Collagens are synthesized as longer precursor proteins called procollagens. Collagen fibers begin to assemble in the endoplasmic reticulum and Golgi complexes. Here the signal sequence is removed and specific proline and lysine residues are hydroxylated. Prolyl hydroxylase converts proline residues to hydroxyproline in the endoplasmic reticulum. Lysine residues in collagen are also frequently converted to hydroxylysines by lysyl hydroxylase. The OH groups of these modified amino acids help in stabilizing the collagen triple helix by forming hydrogen bonds between polypeptide chains. Following completion of this processing, procollagens are secreted into the extracellular space where extracellular enzymes remove the pro-domain. The collagen molecules then polymerize to form collagen fibrils. Oxidation of specific lysine residues by lysyl oxidase forms reactive aldehydes that are involved in the formation of specific cross-links between two chains. This process helps in stabilizing collagens in the fibril. In type IV collagen, found in basal lamina, the Gly-X-Y repeats are frequently interrupted by nonhelical sequences that allow greater flexibility than seen in fibril-forming collagens.

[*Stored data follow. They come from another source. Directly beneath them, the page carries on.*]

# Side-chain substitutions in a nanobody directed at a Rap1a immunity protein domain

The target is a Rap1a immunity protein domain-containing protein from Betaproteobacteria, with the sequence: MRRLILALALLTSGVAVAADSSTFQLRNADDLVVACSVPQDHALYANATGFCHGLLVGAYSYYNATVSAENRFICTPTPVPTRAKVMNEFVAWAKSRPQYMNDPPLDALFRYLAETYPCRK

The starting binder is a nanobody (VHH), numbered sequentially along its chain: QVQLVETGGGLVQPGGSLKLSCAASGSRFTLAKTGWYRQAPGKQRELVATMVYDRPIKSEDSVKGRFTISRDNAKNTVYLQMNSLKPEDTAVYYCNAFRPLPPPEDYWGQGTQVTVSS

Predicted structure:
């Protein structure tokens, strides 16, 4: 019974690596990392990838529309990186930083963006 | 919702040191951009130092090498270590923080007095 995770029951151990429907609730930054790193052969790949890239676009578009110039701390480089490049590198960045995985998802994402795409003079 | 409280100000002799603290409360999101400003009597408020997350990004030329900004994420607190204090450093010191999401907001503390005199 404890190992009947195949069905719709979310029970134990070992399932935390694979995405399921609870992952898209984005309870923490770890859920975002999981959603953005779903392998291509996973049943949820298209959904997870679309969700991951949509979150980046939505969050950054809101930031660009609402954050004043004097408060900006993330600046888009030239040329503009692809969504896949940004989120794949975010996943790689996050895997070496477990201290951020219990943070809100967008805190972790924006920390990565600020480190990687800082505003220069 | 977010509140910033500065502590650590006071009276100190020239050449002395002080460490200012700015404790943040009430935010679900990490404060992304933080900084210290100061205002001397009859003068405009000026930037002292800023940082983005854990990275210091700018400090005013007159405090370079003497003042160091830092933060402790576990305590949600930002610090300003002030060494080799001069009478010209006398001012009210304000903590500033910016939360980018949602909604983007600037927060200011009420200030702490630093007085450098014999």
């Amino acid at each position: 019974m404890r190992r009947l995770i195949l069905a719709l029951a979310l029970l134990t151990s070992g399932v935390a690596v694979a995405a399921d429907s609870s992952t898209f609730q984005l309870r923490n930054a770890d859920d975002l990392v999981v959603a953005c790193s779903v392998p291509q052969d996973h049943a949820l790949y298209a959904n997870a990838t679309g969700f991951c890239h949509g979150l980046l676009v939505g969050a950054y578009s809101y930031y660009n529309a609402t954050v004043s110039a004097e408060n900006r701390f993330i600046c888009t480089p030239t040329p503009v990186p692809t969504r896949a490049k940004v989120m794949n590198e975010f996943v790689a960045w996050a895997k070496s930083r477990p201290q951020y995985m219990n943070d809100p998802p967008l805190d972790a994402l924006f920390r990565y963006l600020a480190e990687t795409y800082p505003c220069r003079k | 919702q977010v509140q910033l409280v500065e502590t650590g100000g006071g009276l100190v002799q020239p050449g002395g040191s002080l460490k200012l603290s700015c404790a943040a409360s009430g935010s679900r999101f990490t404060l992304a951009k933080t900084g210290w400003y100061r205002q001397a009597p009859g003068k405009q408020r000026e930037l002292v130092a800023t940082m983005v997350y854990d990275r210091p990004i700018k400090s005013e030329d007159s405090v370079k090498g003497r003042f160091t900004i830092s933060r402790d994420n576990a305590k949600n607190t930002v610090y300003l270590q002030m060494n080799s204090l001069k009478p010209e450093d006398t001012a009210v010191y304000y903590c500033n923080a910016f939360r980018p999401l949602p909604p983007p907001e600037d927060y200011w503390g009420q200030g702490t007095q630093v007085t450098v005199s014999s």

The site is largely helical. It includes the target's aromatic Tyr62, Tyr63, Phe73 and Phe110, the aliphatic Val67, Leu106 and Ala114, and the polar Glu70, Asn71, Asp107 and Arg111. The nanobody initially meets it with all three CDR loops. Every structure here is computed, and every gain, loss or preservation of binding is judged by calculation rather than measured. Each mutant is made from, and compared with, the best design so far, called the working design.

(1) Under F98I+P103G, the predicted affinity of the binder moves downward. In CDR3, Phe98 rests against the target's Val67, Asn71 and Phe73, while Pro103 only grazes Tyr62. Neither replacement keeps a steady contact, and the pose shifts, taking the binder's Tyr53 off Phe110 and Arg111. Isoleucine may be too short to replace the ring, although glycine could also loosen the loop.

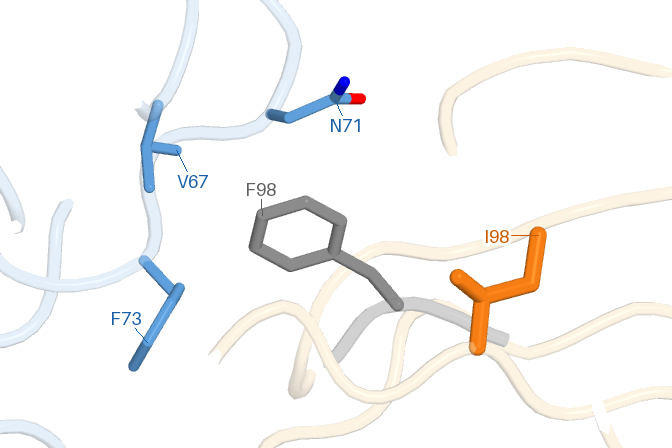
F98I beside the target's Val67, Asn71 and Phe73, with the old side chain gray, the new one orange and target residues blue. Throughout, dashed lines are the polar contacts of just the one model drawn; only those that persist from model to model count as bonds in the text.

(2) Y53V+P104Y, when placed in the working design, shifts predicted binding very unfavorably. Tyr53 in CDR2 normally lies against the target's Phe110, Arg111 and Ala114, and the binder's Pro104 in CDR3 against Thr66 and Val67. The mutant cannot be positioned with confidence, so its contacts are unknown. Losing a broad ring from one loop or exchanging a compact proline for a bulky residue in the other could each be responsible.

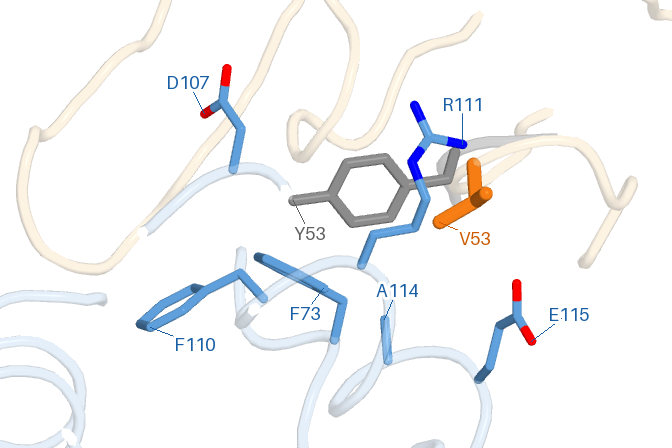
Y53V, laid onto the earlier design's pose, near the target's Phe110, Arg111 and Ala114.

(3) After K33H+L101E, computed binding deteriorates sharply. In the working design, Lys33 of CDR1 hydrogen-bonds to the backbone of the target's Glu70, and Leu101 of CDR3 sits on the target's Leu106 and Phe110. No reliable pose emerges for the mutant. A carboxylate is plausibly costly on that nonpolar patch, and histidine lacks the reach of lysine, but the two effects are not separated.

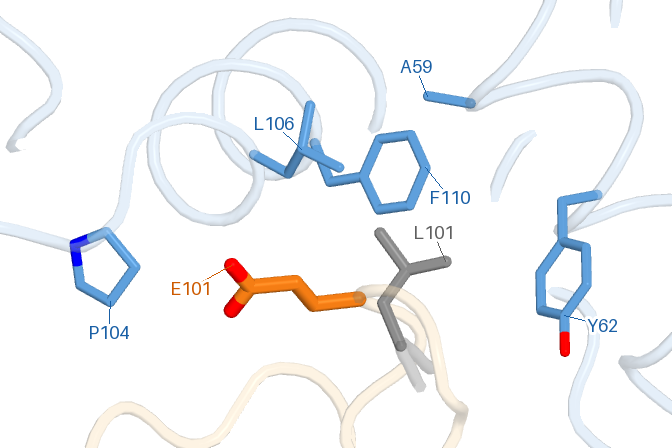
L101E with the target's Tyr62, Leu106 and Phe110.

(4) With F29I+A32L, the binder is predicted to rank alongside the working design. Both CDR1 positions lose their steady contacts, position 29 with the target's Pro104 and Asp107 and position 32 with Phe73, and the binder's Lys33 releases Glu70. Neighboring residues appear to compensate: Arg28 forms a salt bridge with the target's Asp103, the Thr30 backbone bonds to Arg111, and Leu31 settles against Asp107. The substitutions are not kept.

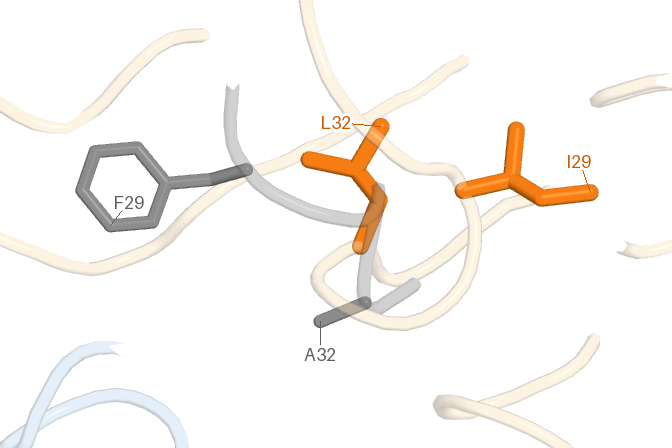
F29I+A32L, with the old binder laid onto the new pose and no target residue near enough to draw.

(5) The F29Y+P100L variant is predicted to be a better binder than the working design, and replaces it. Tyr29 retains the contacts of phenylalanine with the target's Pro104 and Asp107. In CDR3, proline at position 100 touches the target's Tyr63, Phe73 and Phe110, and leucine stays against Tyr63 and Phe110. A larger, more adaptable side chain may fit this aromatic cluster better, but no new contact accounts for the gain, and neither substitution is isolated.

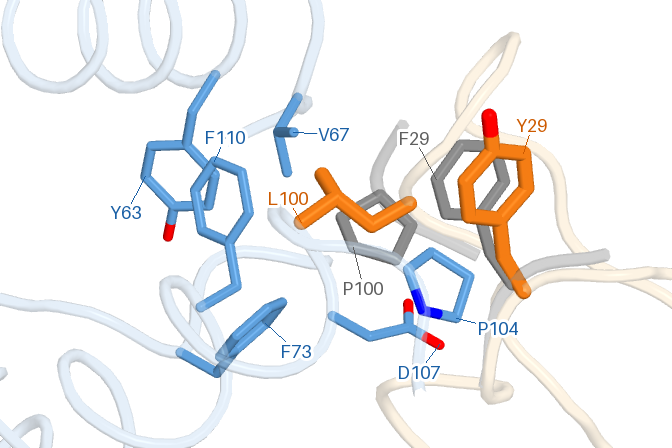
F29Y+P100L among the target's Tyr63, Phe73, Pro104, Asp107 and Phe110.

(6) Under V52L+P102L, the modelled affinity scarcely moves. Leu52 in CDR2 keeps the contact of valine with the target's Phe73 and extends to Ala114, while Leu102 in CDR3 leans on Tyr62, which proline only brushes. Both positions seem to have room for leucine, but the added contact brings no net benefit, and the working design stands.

The critical role of collagens is evident from a wide spectrum of diseases resulting from hundreds of known mutations in 22 genes for 12 different collagen types. Defects in the synthesis and degradation of collagen and elastin contribute to a number of diseases. Some of the well-known collagen related diseases include osteogenesis imperfecta, many chondrodysplasias, some cases of osteoporosis, and several subtypes of the Ehlers-Danlos syndromes. The adhesive proteins assist cells to attach to the extracellular matrix. For example, fibronectin, a large dimeric glycoprotein, promotes the attachment of fibroblasts and other cells to the matrix in connective tissue. It interacts with a wide variety of proteins, including collagen, heparin, fibrin, gelatin, DNA and cell-surface receptors of integrins. Fibronectins can also regulate the shape of cells and organize cytoskeleton. Fibronectins bind extracellular matrix proteins through a tripeptide arginine-glycine-aspartic acid (RGD) sequence.

By facilitating the migration of immune cells to the site of injury fibronectins play an important role in wound healing. They bind to integrins on platelets via RGD domains and cause localization of platelets to the site of injury. They also bind to fibrin and assist in blood clotting. Other adhesive molecule, such as laminin, promote the attachment of epithelial cells to the basal lamina. Laminin is a hetrotrimer, consisting of A (400 kDa), B1 and B2 subunits (200 kDa each). Each subunit contains at least 12 repeats of EGF-like domains. The number of EGF repeats varies between different species. Laminin also stimulates spreading of many cell types and promotes the outgrowth of neurites in culture.